Met de aanstelling van de liberale wethouder Wim Treub (1858–1931) en de eerste socialistische wethouder voor Volkshuisvesting, Floor Wibaut (1859– 1936) waait er een nieuwe wind door het Amsterdamse stadsbestuur. De verbetering van de woon- en werkomstandigheden van het volk is prioriteit nummer één. De verkiezingsleus ‘Wie bouwt? Wibaut!’ is nog steeds beroemd. Belangrijke voorzieningen als gas, water en het telefoonnetwerk in handen van de stad, en worden zo gecentraliseerd en veralgemeniseerd.

Wethouder Wibaut laat krottenwijken slopen en stampt samen met zijn opvolger Salomon de Miranda en met de nieuw opgerichte woningbouwverenigingen hele volkswijken uit de grond. De socialistische stadsbouwmeester H.P. Berlage ontwerpt tussen 1914 en 1923? Een ambitieus plan voor een stadsuitbreiding aan de zuidzijde van Amsterdam: Plan Zuid. Hoewel de bouw vele jaren in beslag neemt worden er met de inrichting van de Rivierenbuurt, de Apollobuurt en Amsterdam Zuideramstel vele nieuwe woonplekken gerealiseerd. De eenvormigheid van de architectuur en de grootschalige opzet van deze uitbreiding geven dit deel van Amsterdam een eigen allure.

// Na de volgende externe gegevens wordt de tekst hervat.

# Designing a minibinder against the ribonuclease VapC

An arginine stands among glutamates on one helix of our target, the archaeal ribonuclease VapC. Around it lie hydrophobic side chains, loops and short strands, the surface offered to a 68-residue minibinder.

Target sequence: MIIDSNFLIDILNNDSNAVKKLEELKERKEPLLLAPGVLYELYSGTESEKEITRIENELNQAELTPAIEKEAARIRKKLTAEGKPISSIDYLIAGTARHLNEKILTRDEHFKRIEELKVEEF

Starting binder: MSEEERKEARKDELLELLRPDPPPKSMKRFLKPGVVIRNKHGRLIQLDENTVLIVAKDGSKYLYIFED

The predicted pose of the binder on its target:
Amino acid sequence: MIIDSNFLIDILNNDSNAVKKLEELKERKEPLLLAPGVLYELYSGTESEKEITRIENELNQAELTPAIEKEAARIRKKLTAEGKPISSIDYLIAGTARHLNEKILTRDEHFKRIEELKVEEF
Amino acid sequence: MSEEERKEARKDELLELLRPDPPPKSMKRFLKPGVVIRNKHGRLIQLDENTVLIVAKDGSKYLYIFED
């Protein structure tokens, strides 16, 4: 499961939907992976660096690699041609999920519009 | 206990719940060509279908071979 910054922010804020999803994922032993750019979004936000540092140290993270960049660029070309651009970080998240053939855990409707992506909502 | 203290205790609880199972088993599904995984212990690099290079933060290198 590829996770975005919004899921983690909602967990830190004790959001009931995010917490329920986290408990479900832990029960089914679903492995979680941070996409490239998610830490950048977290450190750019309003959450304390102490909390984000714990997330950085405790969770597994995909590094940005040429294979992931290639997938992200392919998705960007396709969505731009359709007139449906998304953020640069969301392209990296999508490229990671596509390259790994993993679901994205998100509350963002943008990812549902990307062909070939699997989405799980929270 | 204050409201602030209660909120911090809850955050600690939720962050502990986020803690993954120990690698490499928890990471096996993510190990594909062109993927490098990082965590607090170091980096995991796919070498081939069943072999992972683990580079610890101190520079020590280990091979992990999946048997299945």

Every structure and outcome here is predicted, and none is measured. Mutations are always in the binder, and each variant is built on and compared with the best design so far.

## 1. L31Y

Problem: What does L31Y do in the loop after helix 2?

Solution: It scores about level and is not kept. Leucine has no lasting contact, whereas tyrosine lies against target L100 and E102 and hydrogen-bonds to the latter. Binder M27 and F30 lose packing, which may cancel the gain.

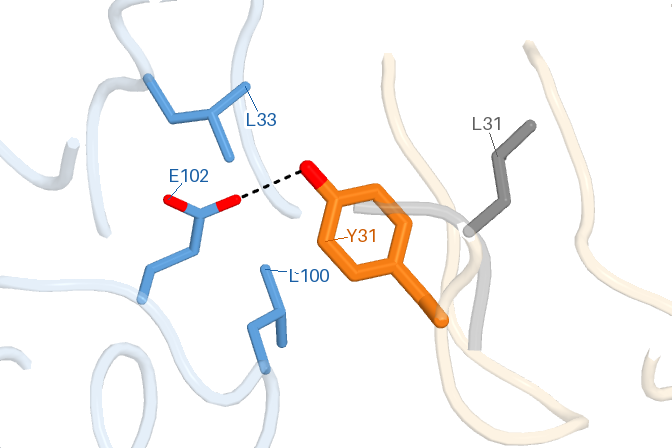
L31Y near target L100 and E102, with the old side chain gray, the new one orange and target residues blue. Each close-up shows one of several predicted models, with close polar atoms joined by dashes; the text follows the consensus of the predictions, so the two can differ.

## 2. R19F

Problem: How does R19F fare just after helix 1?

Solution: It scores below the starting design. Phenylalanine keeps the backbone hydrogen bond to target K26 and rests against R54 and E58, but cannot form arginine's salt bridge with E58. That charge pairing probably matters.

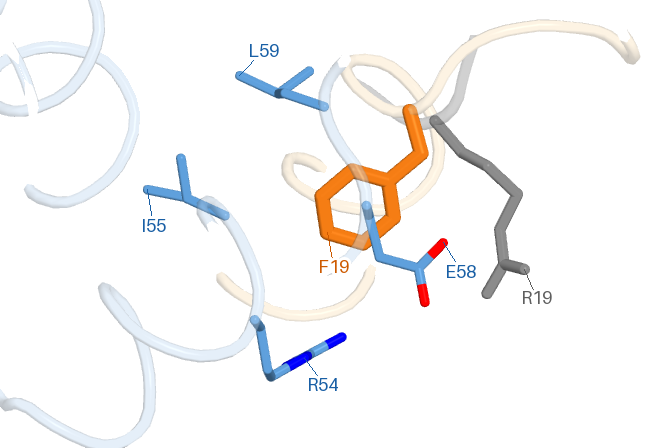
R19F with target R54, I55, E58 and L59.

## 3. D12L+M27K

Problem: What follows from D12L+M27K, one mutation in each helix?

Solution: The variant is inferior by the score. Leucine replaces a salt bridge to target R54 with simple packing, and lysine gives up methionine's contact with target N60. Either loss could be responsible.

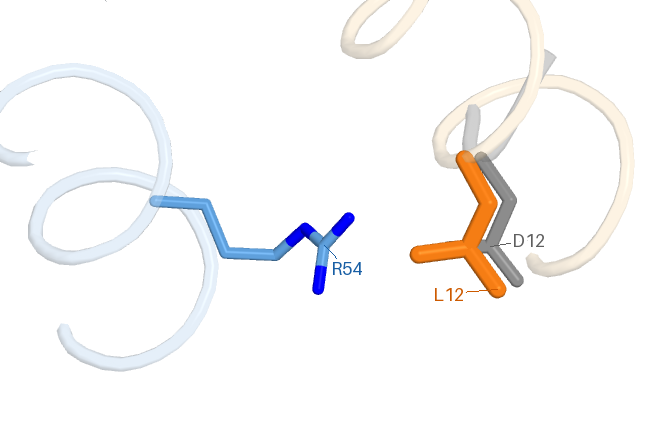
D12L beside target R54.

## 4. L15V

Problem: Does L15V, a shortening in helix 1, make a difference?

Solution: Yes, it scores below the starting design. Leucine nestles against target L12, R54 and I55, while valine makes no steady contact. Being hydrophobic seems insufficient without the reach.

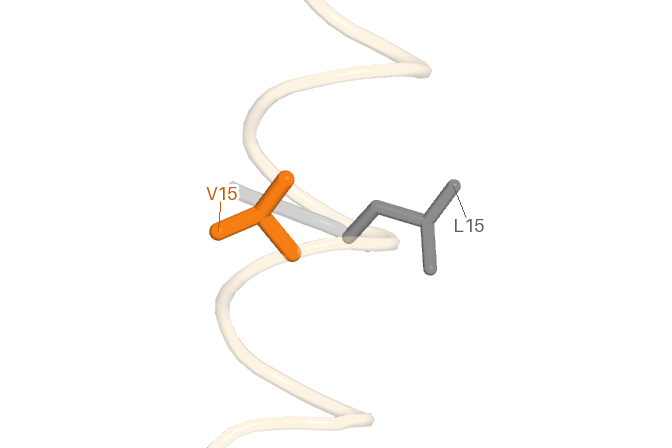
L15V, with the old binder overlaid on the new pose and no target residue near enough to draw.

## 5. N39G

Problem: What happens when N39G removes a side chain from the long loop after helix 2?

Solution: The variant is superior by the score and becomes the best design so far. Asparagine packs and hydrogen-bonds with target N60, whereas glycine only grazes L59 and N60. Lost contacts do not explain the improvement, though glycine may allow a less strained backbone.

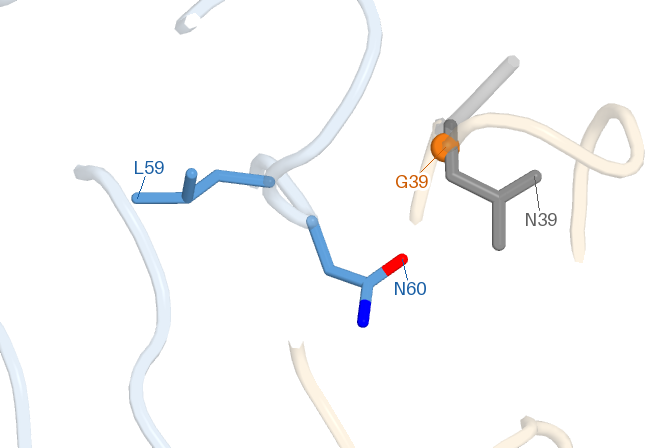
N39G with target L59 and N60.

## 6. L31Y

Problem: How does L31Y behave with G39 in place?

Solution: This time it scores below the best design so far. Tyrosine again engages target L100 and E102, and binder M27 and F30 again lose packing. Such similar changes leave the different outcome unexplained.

Het stadsbestuur begint ook met een eigen kunstbeleid en verbetert de arbeidsvoorwaarden voor het gemeentepersoneel. Amsterdam is in deze tijd een proeftuin voor de verzorgingsstaat, waar Nederland in de tweede helft van de twintigste eeuw bekend om zal worden.

De crisis

Na de Beurskrach van 1929 in New York breekt een wereldwijde economische crisis uit. Ook de Amsterdammers worden hard geraakt. Tienduizenden mensen raken hun baan kwijt en moeten zichzelf en hun gezinnen in leven houden met een kleine uitkering, de ‘Steun’. In 1935, op het dieptepunt van de crisis, zijn er ongeveer 60.000 werklozen in Amsterdam. Het stadsbestuur stelt speciale werkverschaffingsprojecten in. Het grootste en meest bekende project is het ‘Boschplan’: de aanleg van een natuur- en recreatieterrein aan de zuidrand van de stad. Tussen 1934 en 1940 werken zo’n 20.000 werklozen aan de aanleg van het Amsterdamse Bos

Met het Plan Zuid blijkt de woningnood in Amsterdam, zeker op langere termijn, nog steeds niet van de baan. Een grootse serie stadsuitbreidingen moest Amsterdam klaar maken voor het jaar 2000. In 1934 ontwikkelt de stad met een ambitieus woningbouwproject: het Algemeen Uitbreidingsplan (AUP), dat grotendeels na de Tweede Wereldoorlog werd uitgevoerd.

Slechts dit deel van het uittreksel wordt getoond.